Although it’s supposed to be worth a look inside, we avoided the lines and the €8 entrance fee, instead opting to admire Sangrada Familia from the lovely park across the road. Only a 15 minute walk from the city centre, this UNESCO World Heritage site is well worth a view.
I had been told that this is the one park to visit in Barcelona, and after wandering the bizarre buildings and wide arid spaces of Park Guell I can understand why. This is a strange place, there is no denying it, but its frivolous, surrealist feel makes it all the more exciting to explore. Commissioned in the early 1900s as a private housing estate, this park is the joyous result of an incomplete project, opening to the public in 1922. There are only two houses in the park and lots of other amazing structures landscaped into the space.
Dave and I took the green line 3 Metro from Catalunya to Lesseps and followed the signs up the hill to the park. There, we enjoyed our loot from La Boqueria (vintage chedder, nuts, fruits, jamon and sugary sweets) under the stone arcs and tall palms. Then we found a sunny patch seat and listened to the soothing afternoon melodies of Spanish guitar (one of the many musical buskers).
Other handy tips and info about visiting Barcelona:
- If you have some errands to run, Barcelona is a pretty easy place to do it. In the couple of blocks north-east of La Ramblas you’ll find a modern commercial hub with everything from H&M clothes, Decathalon outdoor supplies, phone and internet stores – the works. Also, if you head north up La Ramblas, past Catalunya Metro and along Passieg Gracia a few blocks, you’ll find Casa del Llibre on your right; this is a great big book store with a good English section (where we got literature, language guides and Camino walking guides).
- The Metro is pretty handy, just watch your stuff. Barcelona metro is preceded by a reputation for pickpockets, making it a bit of a daunting place to enter. As with other major cities, we took the approach of carrying minimal cash, no cards or ID in our wallets / pockets / handbag and carrying any valuables in a hidden clip (in this case sitting snuggly between my boobs). Feeling less vulnerable with little to loose, we ventured into the Metro hub at Catalunya and found the system easy with a pretty friendly vibe. Just make sure you have change for the ticket machines. A single trip will cost you €2, or you can grab a T-10 ticket that gives you 10 rides for €9.25. The lines are numbered and colour coded for easy use and stations will have maps of the connections on the street.

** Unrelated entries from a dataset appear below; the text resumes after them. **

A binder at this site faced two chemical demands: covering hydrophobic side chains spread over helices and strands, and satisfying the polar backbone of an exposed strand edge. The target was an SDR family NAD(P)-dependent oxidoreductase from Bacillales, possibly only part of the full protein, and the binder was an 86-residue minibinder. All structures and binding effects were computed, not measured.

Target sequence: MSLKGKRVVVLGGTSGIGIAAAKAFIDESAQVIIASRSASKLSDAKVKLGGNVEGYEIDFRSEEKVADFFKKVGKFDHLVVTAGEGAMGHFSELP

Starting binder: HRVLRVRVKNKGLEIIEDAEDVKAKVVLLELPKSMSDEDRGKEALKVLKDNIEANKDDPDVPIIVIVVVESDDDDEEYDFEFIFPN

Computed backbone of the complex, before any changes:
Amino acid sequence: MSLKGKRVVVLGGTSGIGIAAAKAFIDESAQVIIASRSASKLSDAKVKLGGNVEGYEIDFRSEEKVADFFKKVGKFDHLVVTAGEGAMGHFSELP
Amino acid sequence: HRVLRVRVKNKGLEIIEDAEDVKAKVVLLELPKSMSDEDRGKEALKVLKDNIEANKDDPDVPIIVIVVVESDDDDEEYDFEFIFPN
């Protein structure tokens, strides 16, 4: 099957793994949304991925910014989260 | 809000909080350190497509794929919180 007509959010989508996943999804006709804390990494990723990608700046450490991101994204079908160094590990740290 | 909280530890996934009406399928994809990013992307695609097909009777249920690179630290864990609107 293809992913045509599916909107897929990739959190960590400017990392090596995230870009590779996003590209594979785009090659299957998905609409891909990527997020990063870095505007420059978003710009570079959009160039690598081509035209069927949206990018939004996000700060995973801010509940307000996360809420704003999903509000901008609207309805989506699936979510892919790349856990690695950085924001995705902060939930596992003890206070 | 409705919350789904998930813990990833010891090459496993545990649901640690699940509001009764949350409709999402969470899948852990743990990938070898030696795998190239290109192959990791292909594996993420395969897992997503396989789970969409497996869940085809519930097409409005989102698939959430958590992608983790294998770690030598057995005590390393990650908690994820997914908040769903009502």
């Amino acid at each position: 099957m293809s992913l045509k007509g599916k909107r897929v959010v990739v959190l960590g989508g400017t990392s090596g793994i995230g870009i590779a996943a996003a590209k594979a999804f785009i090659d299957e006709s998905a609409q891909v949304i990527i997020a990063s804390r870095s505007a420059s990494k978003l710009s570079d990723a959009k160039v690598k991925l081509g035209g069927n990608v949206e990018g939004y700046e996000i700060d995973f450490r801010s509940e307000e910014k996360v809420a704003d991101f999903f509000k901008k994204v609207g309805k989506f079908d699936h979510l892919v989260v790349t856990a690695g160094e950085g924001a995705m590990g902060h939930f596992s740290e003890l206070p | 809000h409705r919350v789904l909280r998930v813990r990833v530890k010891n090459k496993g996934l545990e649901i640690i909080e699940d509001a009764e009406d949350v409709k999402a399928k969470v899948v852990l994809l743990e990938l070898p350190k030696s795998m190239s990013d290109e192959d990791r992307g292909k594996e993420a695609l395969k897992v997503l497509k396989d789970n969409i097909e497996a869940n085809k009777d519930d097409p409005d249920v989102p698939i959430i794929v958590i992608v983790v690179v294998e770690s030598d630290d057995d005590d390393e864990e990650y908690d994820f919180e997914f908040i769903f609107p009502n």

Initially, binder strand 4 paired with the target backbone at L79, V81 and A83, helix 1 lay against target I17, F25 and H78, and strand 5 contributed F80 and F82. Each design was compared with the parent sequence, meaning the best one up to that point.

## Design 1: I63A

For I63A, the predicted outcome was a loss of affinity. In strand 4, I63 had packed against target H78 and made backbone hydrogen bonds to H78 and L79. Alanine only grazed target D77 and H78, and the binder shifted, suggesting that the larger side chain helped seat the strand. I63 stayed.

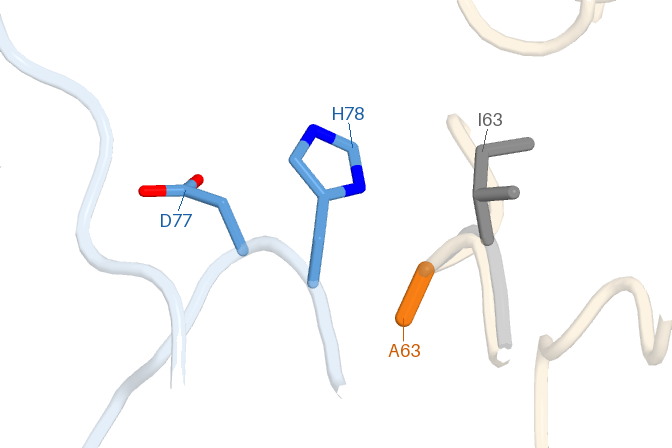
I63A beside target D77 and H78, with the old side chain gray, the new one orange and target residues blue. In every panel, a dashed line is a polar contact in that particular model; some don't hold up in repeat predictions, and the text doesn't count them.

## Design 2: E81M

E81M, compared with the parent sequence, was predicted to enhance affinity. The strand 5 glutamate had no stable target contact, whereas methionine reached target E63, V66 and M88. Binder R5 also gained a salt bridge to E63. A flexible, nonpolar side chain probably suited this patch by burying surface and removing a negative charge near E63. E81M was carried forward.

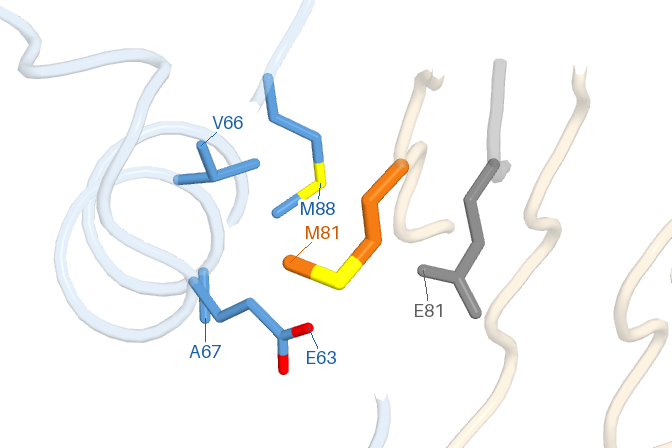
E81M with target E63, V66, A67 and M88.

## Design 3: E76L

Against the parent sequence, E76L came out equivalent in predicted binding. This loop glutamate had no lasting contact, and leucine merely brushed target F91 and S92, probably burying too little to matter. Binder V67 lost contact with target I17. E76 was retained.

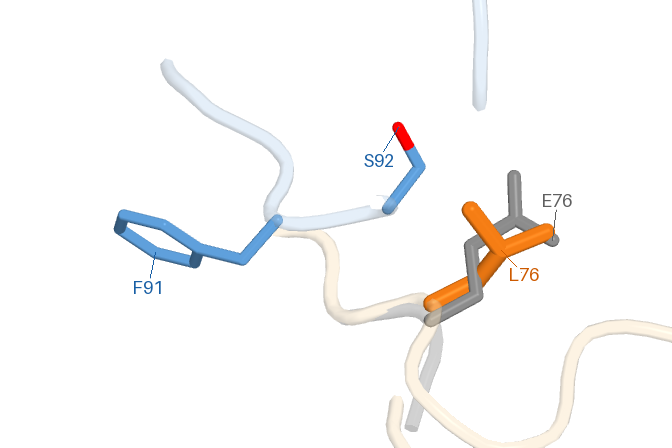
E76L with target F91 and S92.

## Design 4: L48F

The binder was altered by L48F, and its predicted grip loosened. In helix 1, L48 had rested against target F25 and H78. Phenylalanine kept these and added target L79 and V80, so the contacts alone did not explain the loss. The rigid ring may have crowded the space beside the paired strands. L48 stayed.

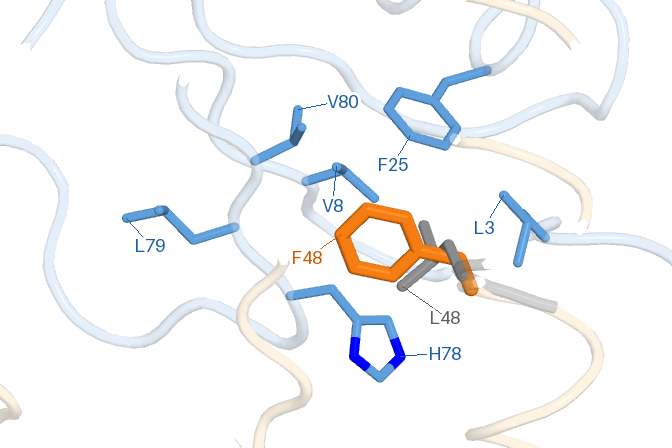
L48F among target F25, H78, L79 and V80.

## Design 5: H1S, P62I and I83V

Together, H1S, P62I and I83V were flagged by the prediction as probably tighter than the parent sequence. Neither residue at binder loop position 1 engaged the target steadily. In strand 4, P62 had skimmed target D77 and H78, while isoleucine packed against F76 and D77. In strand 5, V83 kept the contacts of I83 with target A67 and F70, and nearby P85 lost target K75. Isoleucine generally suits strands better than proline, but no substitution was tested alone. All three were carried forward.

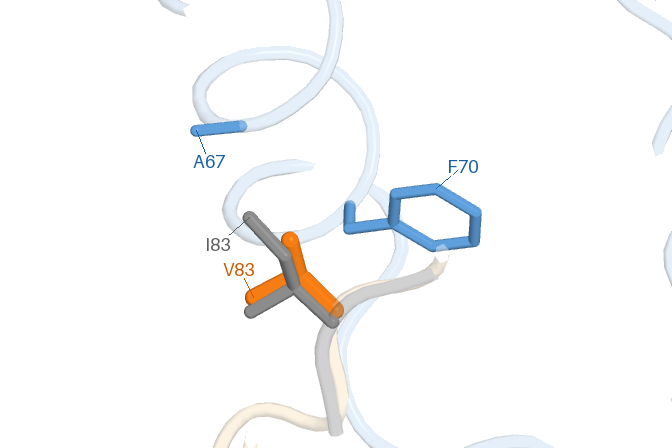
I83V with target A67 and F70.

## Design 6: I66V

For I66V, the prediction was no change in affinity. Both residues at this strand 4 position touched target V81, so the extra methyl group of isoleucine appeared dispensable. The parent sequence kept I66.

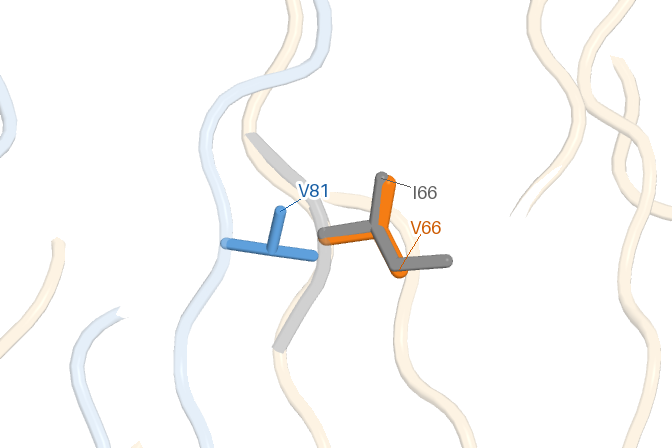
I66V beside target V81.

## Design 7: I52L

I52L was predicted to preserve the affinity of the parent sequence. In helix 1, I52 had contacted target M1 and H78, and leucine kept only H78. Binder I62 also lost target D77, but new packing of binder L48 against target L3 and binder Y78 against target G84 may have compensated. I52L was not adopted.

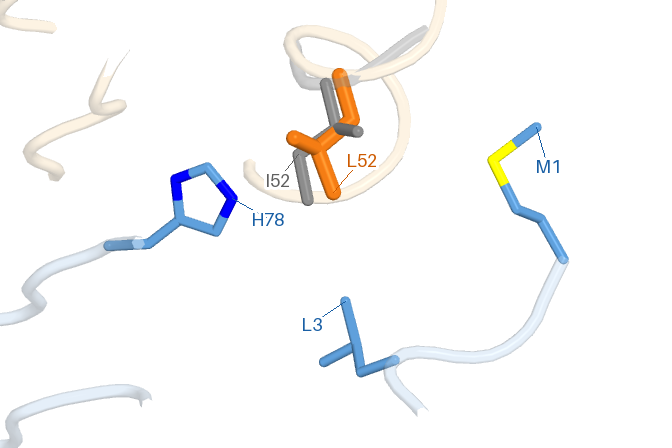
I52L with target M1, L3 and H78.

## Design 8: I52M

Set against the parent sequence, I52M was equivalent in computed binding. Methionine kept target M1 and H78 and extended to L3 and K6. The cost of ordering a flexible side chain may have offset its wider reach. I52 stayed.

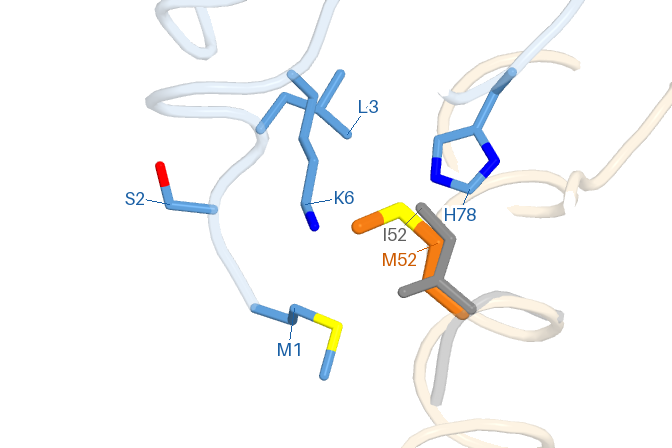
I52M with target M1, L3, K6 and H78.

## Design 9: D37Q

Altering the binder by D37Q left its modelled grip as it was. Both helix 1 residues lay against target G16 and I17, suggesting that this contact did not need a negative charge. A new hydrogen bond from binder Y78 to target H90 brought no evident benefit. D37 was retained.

- Knowing the language is really helpful. I always try to learn the absolute basics in the local language (i.e. thank you, hello, please, pardon) but in some places it is more of a necessity than an attempt at politeness. While I’ve found most people speak a little English and we’ve had no real trouble when dining, shopping or buying tickets, it certainly helps to know a bit of Spanish to communicate more than the bare minimum. Numbers are particularly useful for market situations, as well as a few verbs (i.e. to have, to buy) and the starts of questions (i.e.. where, what, how, can).
- Arriving by airport is a piece of cake. There is an aerobus that takes you right into the city centre for only €5. Buy the tickets outside the departures door, where there is a big blue machine and an areobus sign. The bus automatically announces the stops. Catalunya is in the city centre and near connecting Metro lines.
- The tourist info centre is down an escalator in Catalunya placa. You’ll find it marked with big red ‘i’ signs. There you can buy souvenirs at slightly lower prices, official city maps for €1 (the maps sold on La Ramblas are €5-7) and a free McDonalds sponsored map on the counter, as well as other tour, booking, hotel info etc.